背景:固定内皮細胞または細胞株を持つELISAは、抗内皮細胞抗体(AECA)の広く使用されているスクリーニング試験ですが、偽の増加が起こります。ヘテロ抗体による干渉とそれらを排除する手段を調べました。 方法:AECAは、ウシ血清アルブミンで希釈された60の患者血清サンプルのパネルで、EA.HY 926のヒト内皮細胞株の固定層でELISAによって測定されました。胎児の子牛血清(FCS)タンパク質に対するヘテロ抗体が実証され、ELISA-The干渉アッセイが使用されているFCSコーティングされたプレートと、ブロッキング剤およびサンプル希釈剤として、および免疫ブロットのサンプルとして20含有バッファーが使用されました。 結果:60の患者血清サンプルのうち12で、AECA力価のスプリアス増加は、細胞播種時に固相にコーティングされた培地からFCSタンパク質と反応する内因性抗体によって生成されました。この干渉のメカニズムは、細胞外マトリックスを露出させ、細胞密度を変化させ、FCSのみとウェルをインキュベートすることにより、実験的にサポートされました。ヘテロファイル抗体は主にIgGとIgAであり、阻害実験では、ヤギ、羊、馬の血清タンパク質を認識しました。めっき前にFCSを含まない細胞を洗浄するか、患者サンプル希釈液にFCS(100 mL/L)を追加して、30のテストされた血清すべてから偽の信号を排除しましたが、後者の方法には実際的な利点がありました。 結論:動物血清タンパク質に対する抗体は、細胞ELISAでの誤った結果の頻繁な原因です。干渉は、FCS含有希釈バッファーの単純な抗体吸収によって排除できます。

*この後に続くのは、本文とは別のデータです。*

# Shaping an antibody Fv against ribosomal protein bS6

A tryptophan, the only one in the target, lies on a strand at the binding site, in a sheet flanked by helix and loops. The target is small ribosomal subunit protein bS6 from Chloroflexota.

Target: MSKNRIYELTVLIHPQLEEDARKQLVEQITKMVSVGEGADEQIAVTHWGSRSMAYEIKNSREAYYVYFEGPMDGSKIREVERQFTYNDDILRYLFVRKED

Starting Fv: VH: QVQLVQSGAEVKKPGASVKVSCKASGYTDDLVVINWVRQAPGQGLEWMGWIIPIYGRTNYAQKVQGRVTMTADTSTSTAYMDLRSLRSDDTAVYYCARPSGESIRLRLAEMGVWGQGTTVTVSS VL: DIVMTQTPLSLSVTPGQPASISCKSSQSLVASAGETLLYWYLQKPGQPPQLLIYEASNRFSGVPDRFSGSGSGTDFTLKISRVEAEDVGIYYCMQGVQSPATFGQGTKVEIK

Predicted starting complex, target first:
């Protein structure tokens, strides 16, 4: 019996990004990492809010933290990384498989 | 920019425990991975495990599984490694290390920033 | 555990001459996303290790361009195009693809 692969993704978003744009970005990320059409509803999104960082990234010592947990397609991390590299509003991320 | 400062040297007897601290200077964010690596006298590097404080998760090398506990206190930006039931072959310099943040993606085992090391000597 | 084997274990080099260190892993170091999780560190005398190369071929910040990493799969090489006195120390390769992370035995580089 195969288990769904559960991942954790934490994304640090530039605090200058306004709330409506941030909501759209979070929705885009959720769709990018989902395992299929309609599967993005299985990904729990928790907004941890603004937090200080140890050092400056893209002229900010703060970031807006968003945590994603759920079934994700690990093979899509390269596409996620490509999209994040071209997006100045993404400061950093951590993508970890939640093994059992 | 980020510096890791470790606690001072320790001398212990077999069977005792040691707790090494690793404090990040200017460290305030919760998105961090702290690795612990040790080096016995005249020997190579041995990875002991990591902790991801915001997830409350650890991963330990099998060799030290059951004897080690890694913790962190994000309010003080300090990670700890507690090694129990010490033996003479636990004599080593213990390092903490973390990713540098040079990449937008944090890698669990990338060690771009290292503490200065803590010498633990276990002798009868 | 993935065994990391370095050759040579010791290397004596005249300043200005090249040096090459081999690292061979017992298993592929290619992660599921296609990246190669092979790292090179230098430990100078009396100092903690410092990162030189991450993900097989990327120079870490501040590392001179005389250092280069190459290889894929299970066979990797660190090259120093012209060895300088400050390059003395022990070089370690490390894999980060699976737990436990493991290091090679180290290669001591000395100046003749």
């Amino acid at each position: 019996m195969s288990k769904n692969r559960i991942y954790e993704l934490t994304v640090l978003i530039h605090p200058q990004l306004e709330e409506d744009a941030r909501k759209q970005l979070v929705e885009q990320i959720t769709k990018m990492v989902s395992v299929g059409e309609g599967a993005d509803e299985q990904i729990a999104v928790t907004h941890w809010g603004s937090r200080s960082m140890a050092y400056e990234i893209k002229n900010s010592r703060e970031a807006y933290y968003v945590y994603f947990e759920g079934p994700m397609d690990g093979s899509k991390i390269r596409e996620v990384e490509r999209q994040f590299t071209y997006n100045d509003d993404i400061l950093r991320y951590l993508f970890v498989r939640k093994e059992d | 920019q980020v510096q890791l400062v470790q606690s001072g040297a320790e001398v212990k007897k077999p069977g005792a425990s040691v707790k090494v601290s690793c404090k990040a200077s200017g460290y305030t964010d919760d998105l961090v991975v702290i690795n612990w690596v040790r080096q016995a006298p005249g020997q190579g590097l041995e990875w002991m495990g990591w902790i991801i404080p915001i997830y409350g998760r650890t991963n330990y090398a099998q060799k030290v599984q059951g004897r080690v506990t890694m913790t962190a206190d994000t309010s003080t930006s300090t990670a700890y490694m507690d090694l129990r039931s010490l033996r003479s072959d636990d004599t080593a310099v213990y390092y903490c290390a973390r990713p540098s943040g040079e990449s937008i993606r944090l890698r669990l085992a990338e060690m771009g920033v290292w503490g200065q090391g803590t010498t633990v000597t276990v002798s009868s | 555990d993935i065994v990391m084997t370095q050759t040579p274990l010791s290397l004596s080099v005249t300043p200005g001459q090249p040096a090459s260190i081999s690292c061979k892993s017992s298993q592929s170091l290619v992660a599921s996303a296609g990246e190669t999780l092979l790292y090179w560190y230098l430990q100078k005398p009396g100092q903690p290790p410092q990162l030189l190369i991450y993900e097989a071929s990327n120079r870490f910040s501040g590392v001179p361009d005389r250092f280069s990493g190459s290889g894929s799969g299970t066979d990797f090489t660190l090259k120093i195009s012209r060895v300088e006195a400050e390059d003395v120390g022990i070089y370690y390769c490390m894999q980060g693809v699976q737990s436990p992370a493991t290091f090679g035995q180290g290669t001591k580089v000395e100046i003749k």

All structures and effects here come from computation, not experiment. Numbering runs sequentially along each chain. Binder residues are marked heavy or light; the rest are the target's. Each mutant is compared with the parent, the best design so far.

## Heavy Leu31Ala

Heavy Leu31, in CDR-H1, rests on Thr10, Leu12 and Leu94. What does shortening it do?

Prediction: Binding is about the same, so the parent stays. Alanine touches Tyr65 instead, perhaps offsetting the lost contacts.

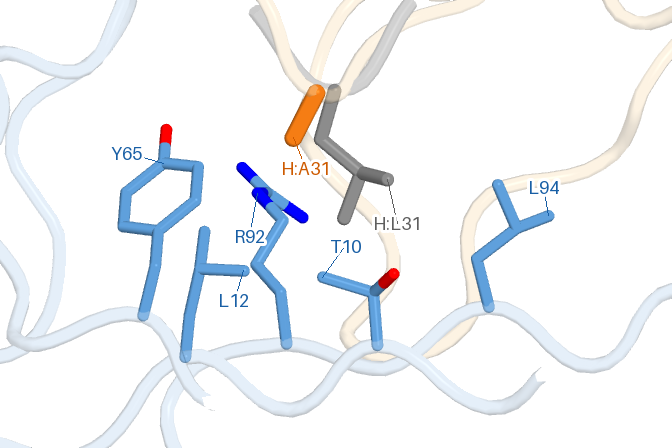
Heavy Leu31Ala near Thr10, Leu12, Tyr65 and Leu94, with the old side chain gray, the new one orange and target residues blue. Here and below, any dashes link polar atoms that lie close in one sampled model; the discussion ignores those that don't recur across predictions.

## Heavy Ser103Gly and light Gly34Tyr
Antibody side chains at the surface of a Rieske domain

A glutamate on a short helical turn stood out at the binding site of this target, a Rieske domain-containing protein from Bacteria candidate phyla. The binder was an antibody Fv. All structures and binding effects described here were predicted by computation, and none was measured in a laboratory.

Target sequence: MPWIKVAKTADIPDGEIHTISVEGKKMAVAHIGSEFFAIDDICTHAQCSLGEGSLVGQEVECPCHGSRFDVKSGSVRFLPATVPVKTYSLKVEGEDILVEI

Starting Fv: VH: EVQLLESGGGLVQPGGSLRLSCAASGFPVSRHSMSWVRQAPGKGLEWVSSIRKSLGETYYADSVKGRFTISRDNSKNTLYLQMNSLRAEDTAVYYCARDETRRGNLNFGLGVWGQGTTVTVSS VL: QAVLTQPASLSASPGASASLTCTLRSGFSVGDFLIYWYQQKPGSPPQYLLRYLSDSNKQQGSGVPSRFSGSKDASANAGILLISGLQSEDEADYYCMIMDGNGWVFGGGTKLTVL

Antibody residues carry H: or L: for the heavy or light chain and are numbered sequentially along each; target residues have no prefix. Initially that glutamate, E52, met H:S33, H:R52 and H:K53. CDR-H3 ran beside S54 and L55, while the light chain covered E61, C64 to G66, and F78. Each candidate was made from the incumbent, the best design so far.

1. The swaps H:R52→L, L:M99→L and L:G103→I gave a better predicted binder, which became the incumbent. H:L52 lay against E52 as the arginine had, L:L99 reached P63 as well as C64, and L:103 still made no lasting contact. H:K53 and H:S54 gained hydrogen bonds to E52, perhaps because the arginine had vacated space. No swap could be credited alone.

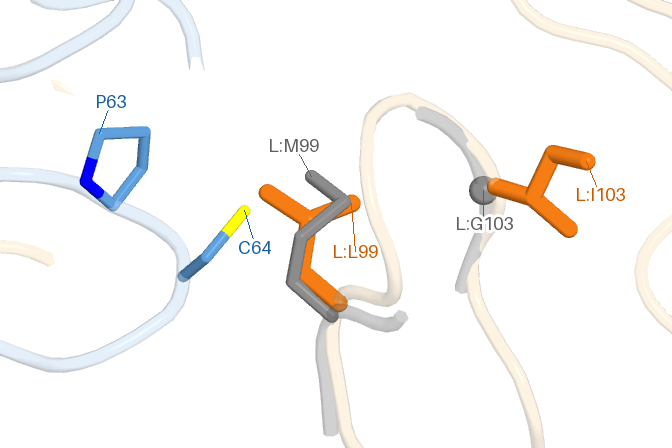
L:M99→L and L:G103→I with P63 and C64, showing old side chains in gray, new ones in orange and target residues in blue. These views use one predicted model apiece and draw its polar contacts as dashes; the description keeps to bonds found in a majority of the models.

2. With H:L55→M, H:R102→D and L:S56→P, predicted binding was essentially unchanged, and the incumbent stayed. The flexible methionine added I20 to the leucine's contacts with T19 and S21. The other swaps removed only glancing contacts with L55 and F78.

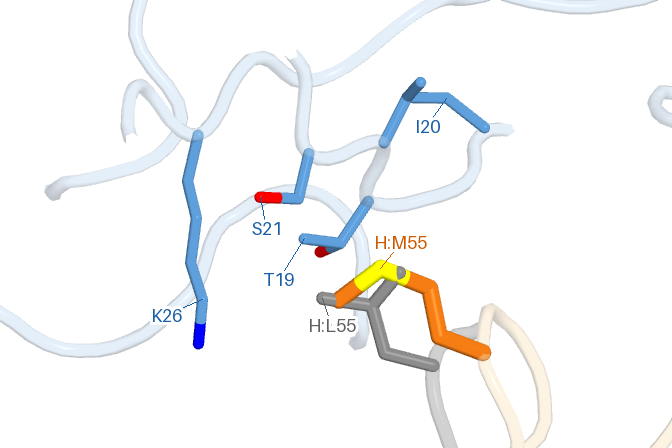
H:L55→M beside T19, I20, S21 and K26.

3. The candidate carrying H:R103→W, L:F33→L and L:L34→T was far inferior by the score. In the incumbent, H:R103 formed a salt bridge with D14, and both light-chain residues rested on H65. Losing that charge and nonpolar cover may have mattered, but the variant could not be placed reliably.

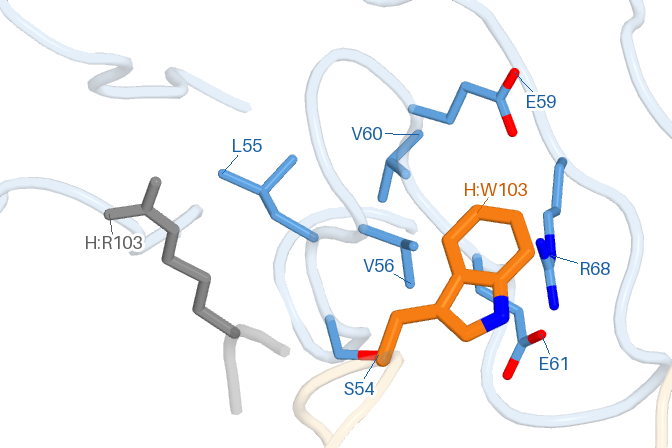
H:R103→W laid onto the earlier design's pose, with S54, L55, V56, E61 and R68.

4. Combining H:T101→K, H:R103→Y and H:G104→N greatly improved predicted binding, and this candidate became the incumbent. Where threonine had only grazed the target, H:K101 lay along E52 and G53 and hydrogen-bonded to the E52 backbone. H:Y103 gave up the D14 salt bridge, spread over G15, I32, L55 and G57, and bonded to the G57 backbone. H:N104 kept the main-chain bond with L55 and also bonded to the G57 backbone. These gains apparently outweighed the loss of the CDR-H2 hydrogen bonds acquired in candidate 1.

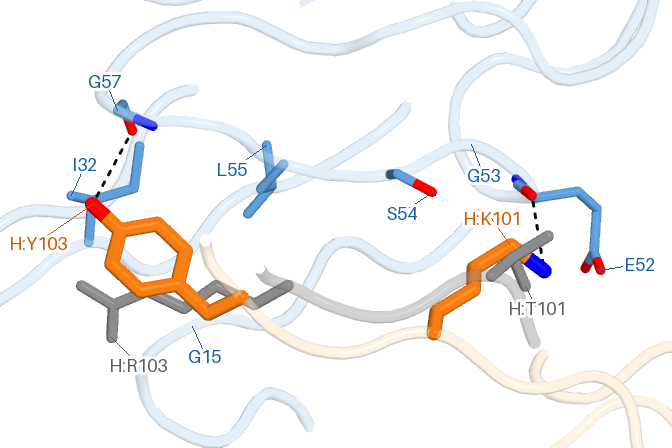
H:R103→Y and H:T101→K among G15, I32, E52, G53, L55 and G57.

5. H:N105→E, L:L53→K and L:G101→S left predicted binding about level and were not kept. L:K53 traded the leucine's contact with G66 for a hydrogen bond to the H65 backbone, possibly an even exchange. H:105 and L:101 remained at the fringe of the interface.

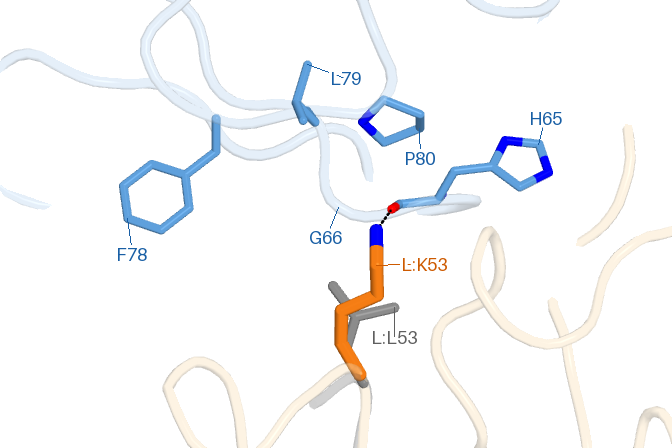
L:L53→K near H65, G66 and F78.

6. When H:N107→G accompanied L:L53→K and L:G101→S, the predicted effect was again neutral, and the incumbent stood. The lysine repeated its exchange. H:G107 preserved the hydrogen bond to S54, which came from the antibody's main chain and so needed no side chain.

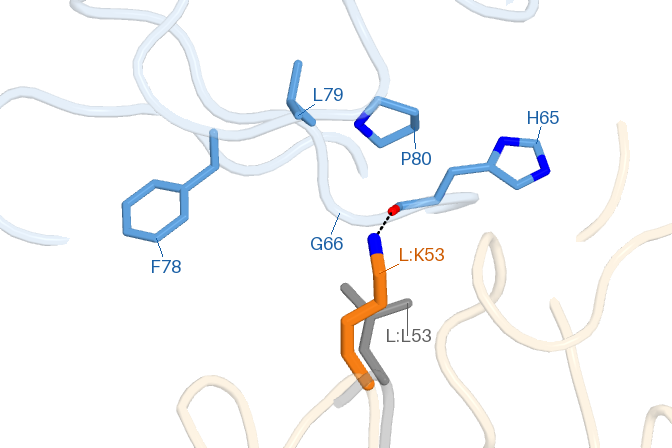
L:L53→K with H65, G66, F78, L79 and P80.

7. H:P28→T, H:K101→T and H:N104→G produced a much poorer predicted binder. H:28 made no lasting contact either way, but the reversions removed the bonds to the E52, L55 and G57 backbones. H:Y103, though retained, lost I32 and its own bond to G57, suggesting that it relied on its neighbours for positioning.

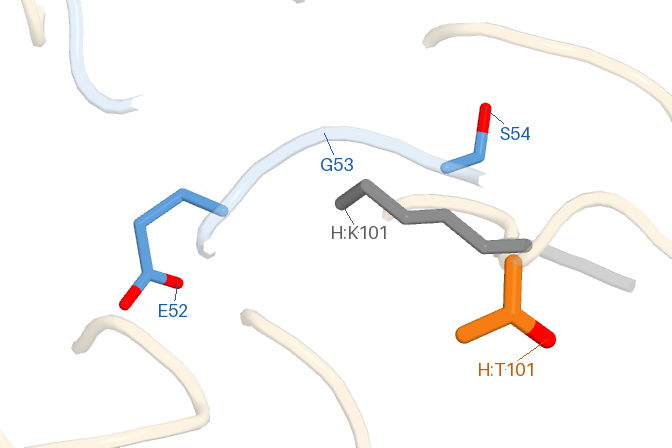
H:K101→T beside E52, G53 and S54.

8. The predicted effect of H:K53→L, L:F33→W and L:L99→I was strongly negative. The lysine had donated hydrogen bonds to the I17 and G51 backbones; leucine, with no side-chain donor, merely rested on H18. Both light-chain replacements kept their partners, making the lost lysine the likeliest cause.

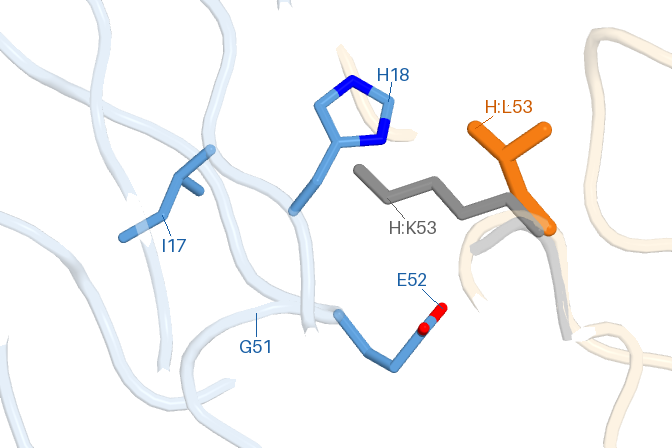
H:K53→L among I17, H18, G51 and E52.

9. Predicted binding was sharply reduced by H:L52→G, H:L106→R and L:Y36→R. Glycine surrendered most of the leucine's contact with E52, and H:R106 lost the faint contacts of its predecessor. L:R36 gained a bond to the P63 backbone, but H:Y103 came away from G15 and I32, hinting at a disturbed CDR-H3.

BACKGROUND: ELISAs with fixed endothelial cells or cell lines are widely used screening tests for anti-endothelial cell antibodies (AECAs), but spurious increases occur. We examined interferences by heteroantibodies and means to eliminate them. METHODS: AECAs were measured by ELISA on fixed layers of the human endothelial cell line, EA.hy 926, in a panel of 60 patient serum samples diluted in bovine serum albumin. Heteroantibodies against fetal calf serum (FCS) proteins were demonstrated and characterized in an ELISA-the interference assay-that used FCS-coated plates and Tween 20-containing buffer as blocking agent and sample diluent, as well as by immunoblotting. RESULTS: In 12 of 60 patient serum samples, spurious increases of AECA titers were produced by endogenous antibodies reacting with FCS proteins from culture medium that were coated onto the solid-phase at the time of cell plating. This mechanism of interference was supported experimentally by exposing extracellular matrix, varying cell density, and incubating wells with FCS alone. The heterophile antibodies were mainly IgG and IgA, and in inhibition experiments, they recognized serum proteins from goat, sheep, and horse. Washing cells free of FCS before plating, or adding FCS (100 mL/L) to the patient sample diluent eliminated spurious signals from all 30 tested sera, but the latter method had practical advantages. CONCLUSIONS: Antibodies against animal serum proteins are a frequent cause of erroneous results in cyto-ELISAs. The interference can be eliminated by simple antibody absorption in FCS-containing dilution buffer.
医師のための臨床サポートサービス
ヒポクラ x マイナビのご紹介
無料会員登録していただくと、さらに便利で効率的な検索が可能になります。